By Janet Kidd Stewart, Chicago Tribune (TNS)
Financial markets’ rocky start this month hasn’t seemed to slow down some retirees’ spending train, but it should, experts say.
Just when the holiday bills are looming like a bad hangover, portfolio values are retreating, which should be a wake-up call to trim withdrawals, but that isn’t happening, said Mari Adam, a financial planner in Boca Raton, Fla.
“Last year, returns were flat, and I’m starting to see some familiar patterns” to how some clients responded to the 2008 financial crisis, she said. “That was a horrible year, but the people who went into it with good financial habits came through it and are better than ever. Others got destroyed and never bounced back.”
In this year’s first week, she said, she sifted through a mountain of big-ticket portfolio withdrawal requests, while stocks were posting triple-digit losses and fixed-income experts were bracing for lower bond yields as interest rates begin rising.
“I have a desk covered (with requests from clients) who need extra money for things, and it worries me,” she said. “Some already ate into principal last year because it was a flat market, and we’re starting to see some people get into credit card debt again.”
Just what is overspending? There are myriad theories about safe withdrawal rates from retirement portfolios. Many start with a percentage of total assets in the first year of retirement, say 4 percent, and then adjust that figure for inflation thereafter, regardless of what happens in the market. Others, including financial planner and author Jonathan Guyton, take a more dynamic approach that allows for slightly higher withdrawals early on, but with the caveat that retirees may need to pull back if markets underperform.
Adam generally advises clients to withdraw 4 percent of last year’s ending portfolio balance but adjusts that as needed depending on circumstances and investment performance. For elderly clients in their 80s, for example, she typically recommends simply taking the required minimum distribution amount (which kicks in after age 70 1/2) from retirement accounts.
She doesn’t quibble with younger retirees who are spending slightly more than 4 percent in any given year. It’s the ones spending well above the guidelines that have her worried, she says.
“A lot of people are really ignoring reality and overspending,” she said. What to do? Take advantage of year-end spending reports from your credit card company and any budgeting software you use and identify the problem areas, Adam said.
But don’t stop there or you won’t set the tone for spending in the coming year, said Liz Davidson, founder of Financial Finesse, an online financial guidance service used mostly by employers that links retirement plan participants with advisers.

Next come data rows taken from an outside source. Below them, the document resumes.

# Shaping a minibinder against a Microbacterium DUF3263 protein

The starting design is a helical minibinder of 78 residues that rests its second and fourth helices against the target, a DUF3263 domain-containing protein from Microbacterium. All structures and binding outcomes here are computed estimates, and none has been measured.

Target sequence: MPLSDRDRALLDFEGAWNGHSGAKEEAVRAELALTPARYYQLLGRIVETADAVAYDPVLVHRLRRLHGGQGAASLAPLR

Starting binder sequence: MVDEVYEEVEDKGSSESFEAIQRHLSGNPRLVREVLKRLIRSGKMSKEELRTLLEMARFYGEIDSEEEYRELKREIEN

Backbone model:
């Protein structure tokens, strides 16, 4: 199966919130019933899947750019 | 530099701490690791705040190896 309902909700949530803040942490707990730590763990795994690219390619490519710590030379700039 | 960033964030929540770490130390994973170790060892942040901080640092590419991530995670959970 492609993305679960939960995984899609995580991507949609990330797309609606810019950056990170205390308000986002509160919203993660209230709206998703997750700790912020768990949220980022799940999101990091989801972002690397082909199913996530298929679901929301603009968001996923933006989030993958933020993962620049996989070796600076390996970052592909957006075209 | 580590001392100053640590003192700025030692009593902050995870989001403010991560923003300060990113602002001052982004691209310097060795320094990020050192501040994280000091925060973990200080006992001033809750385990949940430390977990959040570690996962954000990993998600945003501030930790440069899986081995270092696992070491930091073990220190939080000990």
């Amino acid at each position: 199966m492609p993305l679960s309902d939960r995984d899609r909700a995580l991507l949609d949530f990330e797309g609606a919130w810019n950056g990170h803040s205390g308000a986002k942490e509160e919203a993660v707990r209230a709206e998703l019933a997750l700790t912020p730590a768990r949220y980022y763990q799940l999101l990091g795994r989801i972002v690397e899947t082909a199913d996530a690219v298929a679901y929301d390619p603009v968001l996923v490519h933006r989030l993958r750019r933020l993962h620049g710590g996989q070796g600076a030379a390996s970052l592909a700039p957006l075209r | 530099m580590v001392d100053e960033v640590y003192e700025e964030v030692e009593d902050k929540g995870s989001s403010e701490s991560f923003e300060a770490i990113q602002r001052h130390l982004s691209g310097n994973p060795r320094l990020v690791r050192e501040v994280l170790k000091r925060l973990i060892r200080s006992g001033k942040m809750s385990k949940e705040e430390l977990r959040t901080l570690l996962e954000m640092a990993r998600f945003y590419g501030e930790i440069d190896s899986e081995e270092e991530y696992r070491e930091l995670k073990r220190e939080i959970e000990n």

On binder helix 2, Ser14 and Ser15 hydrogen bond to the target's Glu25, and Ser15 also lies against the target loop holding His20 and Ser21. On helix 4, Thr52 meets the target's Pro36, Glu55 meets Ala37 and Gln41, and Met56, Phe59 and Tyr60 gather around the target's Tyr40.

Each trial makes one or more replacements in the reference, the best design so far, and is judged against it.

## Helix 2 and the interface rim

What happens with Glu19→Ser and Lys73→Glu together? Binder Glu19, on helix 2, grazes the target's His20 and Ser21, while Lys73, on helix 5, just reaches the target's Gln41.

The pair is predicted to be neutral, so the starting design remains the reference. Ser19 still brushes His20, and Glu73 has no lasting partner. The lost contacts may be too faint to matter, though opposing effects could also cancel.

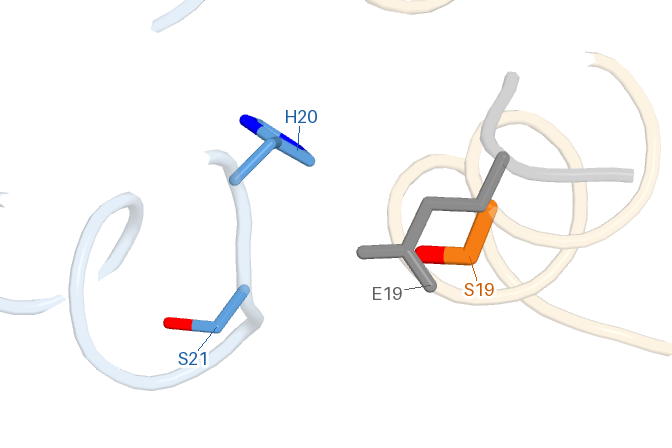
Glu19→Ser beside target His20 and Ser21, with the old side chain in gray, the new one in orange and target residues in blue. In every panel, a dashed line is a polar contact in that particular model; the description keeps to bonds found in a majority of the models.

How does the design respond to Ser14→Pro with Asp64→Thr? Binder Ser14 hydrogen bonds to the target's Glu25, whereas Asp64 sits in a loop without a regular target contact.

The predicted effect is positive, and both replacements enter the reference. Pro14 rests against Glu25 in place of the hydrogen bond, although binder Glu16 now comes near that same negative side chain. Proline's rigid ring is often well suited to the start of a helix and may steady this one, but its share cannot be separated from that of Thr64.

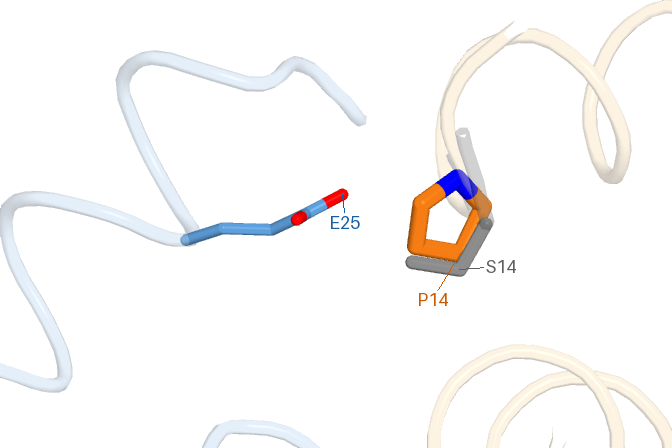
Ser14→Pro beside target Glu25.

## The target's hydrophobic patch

Davidson’s book, “What Your Financial Advisor Isn’t Telling You,” was released this month.
Pre-retirees can make a huge impact on their savings rates by automating retirement plan and taxable savings account contributions, but adopting a mindful approach to spending helps both savers and retirees, Davidson said.
People have identities with their food choices that help them set boundaries and ward off temptation, she notes. Vegans, for example, learn to not even be tempted by a restaurant hamburger because they have taken that choice off the table ahead of time, she said.
“We tend not to have (comparable) financial identities, but if you think about it you might fall naturally into one. You might consider yourself an investment-oriented person so you don’t want to spend much on things that depreciate and you’ll put more into real estate that increases in value. Or you’re a bargain hunter, so you just rarely pay retail. Or a minimalist who wants to keep things simple. Or someone who enjoys particular activities and prioritizes those.”
Commit to conscious decisions about spending, she says, and a more appropriate withdrawal rate will follow.